这样的跑步姿势不仅不容易造成身体受伤,而且更加轻松省力,跑起来非常的轻快!一般来说,你的步频最好要达到200以上,这样你的速度会提升的很快!



2. 肌肉是根本

不管你采用什么样的方法,如果你的肌肉不强,那任何方法都将失效!所以我们应该尽可能的提升自己肌肉的力量和耐力,让自己的大腿和小腿更加的有劲!

我们可以采用无氧运动来练腿,在家里可以采用靠墙静蹲的方式来训练,在健身房可以负重深蹲,坚持一两个月,你会发现跑步的时候大小腿充满力量!



3. 训练心肺

训练自己的心肺对于提高跑步的速度非常重要,如果你的肺活量越强,跑步的时候就很轻松,跑得就很快,所以我们应该进行肺活量的训练,扩张自己的胸腔!

冲刺跑,爬坡训练,蹬自行车,快速跳绳,这些方法可以很好的提高你的心肺耐力,让你的肺活量快速的提升,这样你就能跑得更快,而且你的气管不会像拉风箱一样呼呼的响了!



4. 科学的休息和营养

既然选择了跑步,那么我们一定要进行科学的休息和营养!如果身体的营养不足,休息不好,睡眠不佳不足,那你的身体肯定很虚弱,这样的你怎么可能能提高跑步速度呢?

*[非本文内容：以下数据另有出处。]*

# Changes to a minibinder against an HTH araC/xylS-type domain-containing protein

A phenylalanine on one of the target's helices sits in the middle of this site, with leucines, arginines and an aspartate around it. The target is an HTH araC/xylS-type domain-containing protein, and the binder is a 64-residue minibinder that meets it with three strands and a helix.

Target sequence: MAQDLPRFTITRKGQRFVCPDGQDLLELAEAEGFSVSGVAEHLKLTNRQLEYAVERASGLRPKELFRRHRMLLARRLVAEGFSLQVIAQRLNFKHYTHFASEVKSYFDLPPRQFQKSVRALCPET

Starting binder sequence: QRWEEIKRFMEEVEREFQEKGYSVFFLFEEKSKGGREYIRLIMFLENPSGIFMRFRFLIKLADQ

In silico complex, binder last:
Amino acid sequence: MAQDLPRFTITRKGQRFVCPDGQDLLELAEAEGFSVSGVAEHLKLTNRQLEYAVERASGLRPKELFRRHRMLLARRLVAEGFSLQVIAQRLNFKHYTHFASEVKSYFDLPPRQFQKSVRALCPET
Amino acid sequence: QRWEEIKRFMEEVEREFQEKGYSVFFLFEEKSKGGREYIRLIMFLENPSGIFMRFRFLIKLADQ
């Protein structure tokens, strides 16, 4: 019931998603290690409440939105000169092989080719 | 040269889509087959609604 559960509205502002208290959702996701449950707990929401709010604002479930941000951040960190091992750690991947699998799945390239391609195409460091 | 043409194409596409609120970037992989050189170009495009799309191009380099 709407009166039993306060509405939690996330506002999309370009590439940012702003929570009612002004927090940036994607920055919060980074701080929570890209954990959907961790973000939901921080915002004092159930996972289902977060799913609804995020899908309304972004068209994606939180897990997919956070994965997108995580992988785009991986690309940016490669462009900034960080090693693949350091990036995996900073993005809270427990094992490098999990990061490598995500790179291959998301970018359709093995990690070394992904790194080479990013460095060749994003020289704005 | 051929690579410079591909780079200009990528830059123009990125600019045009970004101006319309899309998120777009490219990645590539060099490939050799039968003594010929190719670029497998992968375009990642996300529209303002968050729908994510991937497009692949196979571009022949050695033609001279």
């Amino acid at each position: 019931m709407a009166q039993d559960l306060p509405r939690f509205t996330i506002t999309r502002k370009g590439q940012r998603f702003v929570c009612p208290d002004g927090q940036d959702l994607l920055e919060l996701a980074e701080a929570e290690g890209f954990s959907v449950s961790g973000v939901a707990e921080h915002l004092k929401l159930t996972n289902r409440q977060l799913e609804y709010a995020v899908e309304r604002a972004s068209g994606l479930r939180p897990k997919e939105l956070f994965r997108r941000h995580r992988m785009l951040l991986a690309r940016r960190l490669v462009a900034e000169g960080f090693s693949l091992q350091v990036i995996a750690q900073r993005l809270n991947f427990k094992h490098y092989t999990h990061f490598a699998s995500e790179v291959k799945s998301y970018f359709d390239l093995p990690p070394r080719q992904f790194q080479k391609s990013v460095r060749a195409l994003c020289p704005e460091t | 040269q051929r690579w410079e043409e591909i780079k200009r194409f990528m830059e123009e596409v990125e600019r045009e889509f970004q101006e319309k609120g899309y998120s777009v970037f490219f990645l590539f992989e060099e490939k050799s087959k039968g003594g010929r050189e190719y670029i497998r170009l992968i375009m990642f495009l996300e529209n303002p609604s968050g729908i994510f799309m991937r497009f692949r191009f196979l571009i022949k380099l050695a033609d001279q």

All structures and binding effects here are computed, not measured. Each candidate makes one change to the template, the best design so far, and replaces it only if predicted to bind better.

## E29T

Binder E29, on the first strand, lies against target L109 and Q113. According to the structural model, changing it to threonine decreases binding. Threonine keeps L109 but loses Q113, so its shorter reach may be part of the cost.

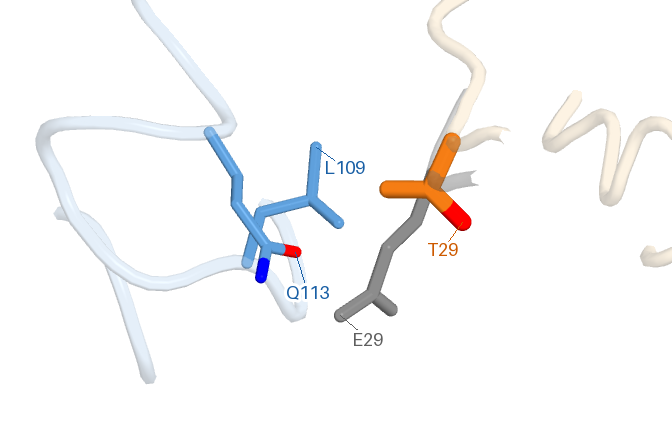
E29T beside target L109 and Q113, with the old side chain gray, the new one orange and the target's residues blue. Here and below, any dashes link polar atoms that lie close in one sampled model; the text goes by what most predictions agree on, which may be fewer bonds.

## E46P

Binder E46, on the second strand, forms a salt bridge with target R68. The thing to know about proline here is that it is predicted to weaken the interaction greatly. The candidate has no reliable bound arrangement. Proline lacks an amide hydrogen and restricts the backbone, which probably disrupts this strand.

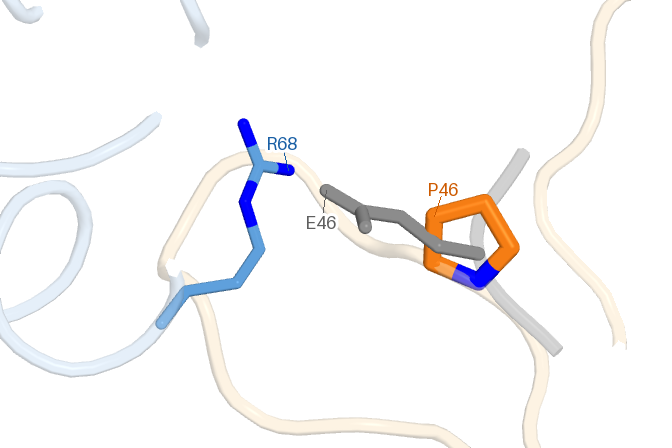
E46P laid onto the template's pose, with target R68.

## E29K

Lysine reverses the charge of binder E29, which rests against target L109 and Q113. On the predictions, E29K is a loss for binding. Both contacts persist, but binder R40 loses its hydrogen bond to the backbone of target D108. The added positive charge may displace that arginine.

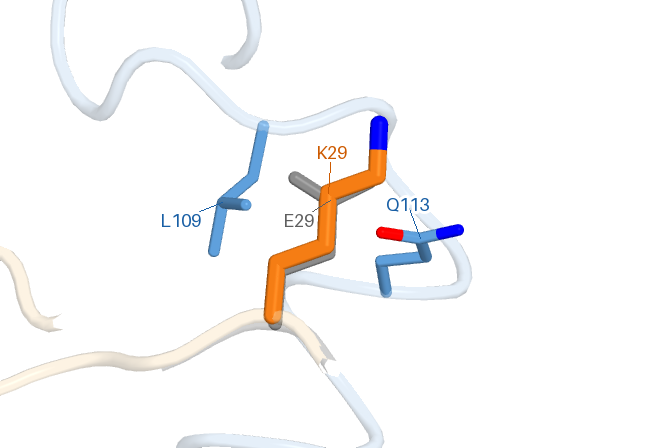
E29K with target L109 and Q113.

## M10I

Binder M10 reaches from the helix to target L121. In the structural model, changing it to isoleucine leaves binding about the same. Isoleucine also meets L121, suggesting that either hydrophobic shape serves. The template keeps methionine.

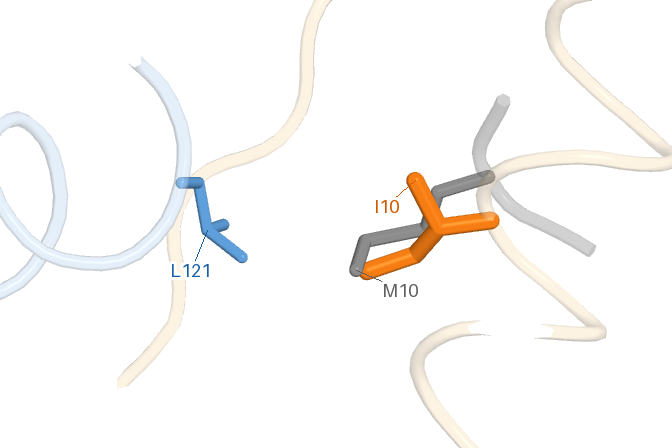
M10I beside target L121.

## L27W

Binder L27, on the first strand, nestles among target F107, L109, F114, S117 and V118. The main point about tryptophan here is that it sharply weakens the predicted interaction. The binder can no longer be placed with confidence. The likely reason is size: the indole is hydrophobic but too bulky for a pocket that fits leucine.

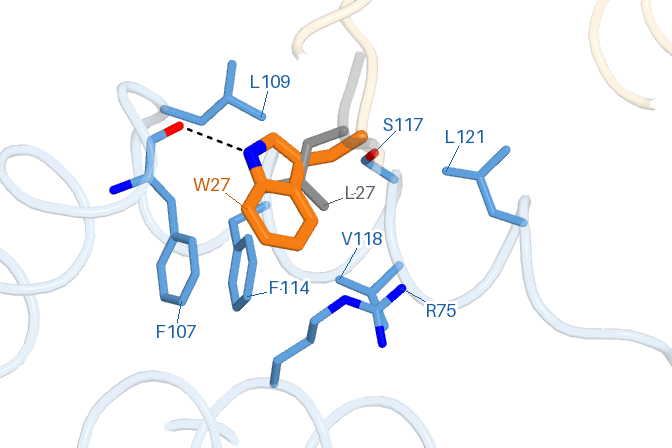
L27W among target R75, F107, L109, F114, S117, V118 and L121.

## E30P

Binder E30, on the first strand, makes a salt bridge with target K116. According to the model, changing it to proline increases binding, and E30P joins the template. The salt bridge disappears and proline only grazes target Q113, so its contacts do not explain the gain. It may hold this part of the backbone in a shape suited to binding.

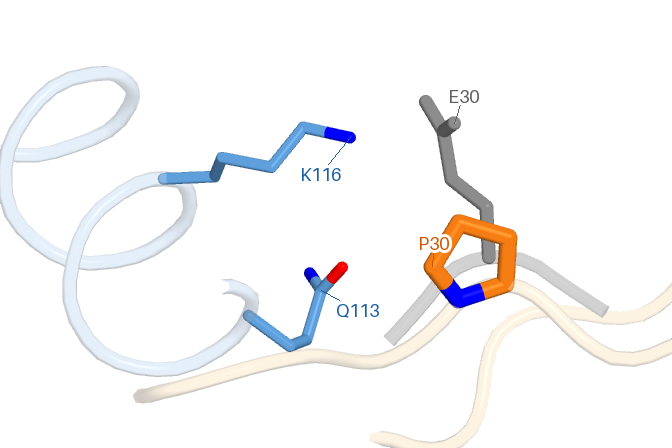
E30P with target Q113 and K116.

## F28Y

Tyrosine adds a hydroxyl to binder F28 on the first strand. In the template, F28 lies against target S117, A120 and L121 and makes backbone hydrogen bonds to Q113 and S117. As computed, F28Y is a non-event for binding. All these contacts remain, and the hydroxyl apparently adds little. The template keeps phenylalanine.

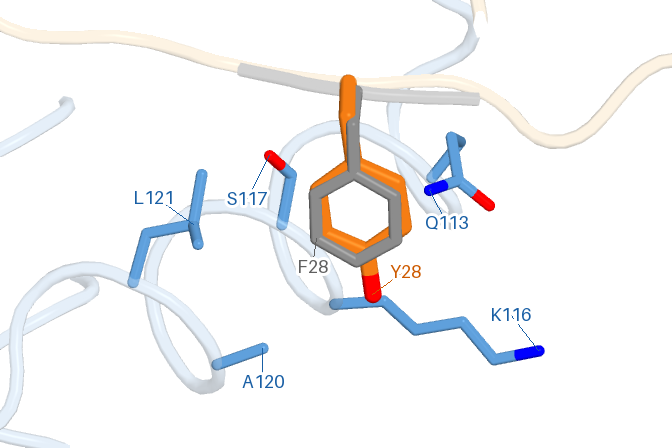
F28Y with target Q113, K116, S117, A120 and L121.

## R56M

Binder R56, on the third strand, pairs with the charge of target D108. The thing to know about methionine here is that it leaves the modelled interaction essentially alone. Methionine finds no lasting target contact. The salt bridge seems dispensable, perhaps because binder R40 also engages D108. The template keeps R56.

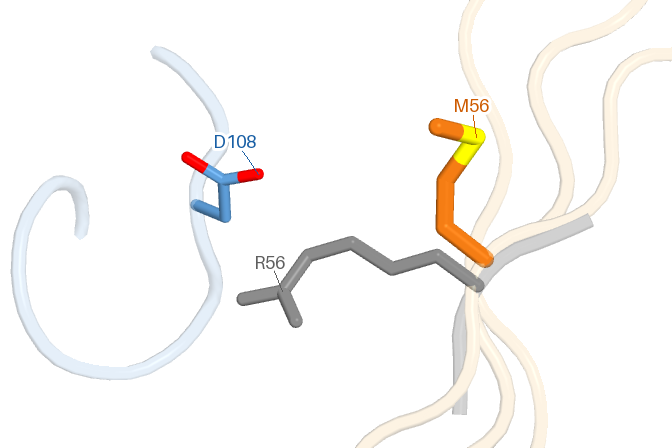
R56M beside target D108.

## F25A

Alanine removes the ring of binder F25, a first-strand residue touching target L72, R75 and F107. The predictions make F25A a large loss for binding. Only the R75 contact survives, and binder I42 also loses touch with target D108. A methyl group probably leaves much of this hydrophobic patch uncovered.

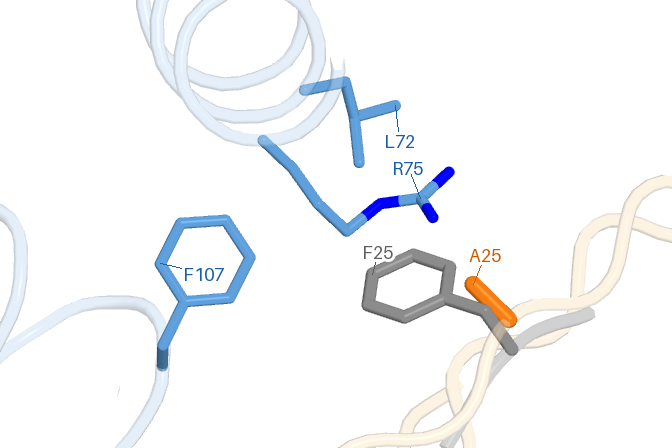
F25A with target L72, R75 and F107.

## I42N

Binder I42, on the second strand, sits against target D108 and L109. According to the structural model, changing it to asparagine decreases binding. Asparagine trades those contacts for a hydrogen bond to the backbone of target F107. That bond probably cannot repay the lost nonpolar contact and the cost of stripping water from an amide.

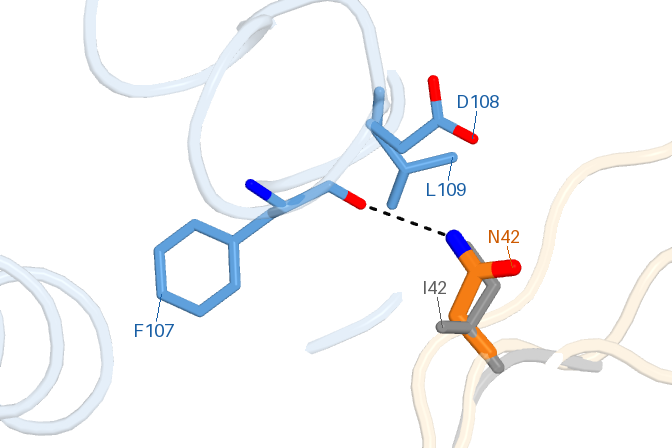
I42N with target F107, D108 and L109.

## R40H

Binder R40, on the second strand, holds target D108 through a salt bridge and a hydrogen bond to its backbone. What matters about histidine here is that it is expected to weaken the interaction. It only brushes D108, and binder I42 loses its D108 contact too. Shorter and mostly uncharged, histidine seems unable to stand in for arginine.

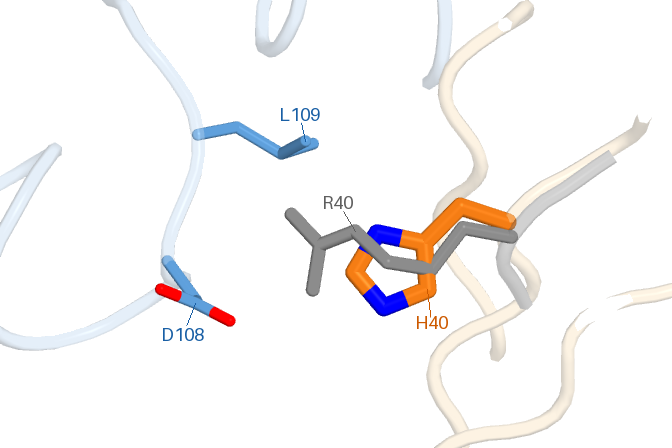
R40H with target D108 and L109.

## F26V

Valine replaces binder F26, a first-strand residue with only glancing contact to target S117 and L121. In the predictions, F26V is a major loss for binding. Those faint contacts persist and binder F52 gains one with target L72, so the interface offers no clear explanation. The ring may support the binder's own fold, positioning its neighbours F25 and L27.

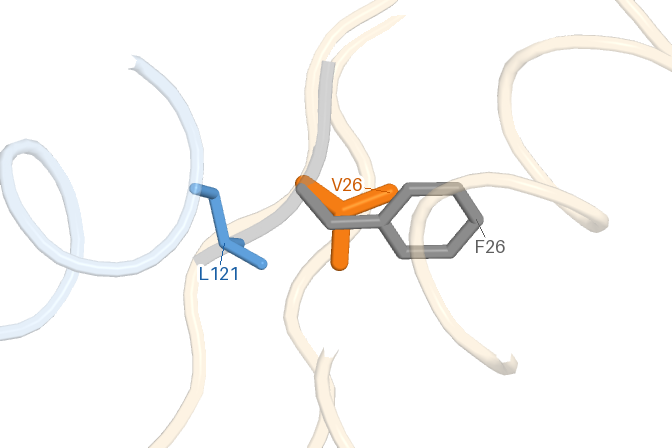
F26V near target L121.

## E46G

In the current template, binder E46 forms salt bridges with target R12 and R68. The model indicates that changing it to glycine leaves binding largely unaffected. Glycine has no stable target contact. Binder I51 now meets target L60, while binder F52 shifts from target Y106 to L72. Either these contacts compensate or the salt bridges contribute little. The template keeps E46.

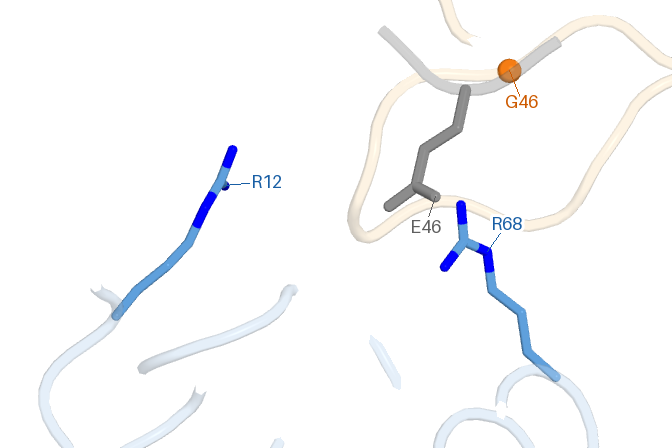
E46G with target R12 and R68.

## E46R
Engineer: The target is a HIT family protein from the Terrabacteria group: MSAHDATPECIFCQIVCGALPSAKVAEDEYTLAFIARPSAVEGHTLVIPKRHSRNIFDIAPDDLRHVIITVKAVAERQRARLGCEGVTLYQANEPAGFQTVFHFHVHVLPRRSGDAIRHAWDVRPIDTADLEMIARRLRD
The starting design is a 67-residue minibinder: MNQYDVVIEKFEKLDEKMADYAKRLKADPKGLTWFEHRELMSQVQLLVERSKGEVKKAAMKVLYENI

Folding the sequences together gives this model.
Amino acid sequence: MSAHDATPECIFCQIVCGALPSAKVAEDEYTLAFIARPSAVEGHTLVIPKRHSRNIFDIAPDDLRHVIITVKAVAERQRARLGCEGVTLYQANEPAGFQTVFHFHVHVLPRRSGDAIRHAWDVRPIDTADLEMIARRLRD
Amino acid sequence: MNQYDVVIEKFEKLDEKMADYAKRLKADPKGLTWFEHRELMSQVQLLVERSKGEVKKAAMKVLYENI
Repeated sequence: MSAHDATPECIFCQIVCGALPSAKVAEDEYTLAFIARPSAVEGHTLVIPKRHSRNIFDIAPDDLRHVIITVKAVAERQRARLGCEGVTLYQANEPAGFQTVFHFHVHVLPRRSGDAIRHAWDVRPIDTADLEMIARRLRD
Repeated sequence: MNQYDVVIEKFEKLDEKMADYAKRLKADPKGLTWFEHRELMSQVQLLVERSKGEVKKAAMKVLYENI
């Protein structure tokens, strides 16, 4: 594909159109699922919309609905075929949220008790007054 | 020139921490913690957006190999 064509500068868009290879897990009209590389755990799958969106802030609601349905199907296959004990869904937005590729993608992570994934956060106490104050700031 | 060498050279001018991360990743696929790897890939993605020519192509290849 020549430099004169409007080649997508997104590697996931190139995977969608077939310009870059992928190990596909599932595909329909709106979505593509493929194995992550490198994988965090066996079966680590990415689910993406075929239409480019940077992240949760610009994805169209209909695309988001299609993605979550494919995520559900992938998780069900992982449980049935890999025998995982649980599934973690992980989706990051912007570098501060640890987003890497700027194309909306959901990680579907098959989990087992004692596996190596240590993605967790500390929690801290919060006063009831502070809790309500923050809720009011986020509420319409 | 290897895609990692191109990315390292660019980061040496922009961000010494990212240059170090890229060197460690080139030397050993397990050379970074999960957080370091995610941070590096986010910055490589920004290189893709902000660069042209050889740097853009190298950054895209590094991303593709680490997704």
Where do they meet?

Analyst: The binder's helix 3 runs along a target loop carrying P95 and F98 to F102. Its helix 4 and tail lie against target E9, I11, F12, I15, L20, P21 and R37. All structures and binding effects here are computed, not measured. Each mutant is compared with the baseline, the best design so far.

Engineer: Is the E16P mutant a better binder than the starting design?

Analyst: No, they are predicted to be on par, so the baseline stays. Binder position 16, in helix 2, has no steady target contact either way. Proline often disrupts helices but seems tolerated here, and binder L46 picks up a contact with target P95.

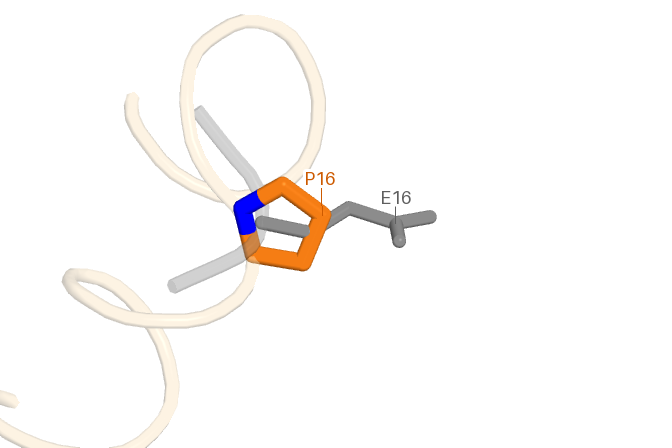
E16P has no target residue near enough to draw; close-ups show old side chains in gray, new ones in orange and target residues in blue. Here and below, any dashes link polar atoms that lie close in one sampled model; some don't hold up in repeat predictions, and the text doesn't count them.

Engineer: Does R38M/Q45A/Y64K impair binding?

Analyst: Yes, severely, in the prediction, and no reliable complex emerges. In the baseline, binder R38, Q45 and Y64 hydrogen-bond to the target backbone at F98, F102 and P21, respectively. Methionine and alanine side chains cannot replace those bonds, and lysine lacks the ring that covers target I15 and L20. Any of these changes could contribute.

所以我们要进行科学的休息和营养,每天晚上保持好睡眠,十点半睡到六点半,睡八个小时左右,多吃营养的食物,健康的食物,营养的摄入要全面均衡,不要偏食!



其实只要有好的方法,你的跑步速度就能够快速的提高,大家还在犹豫什么?快来一起行动吧!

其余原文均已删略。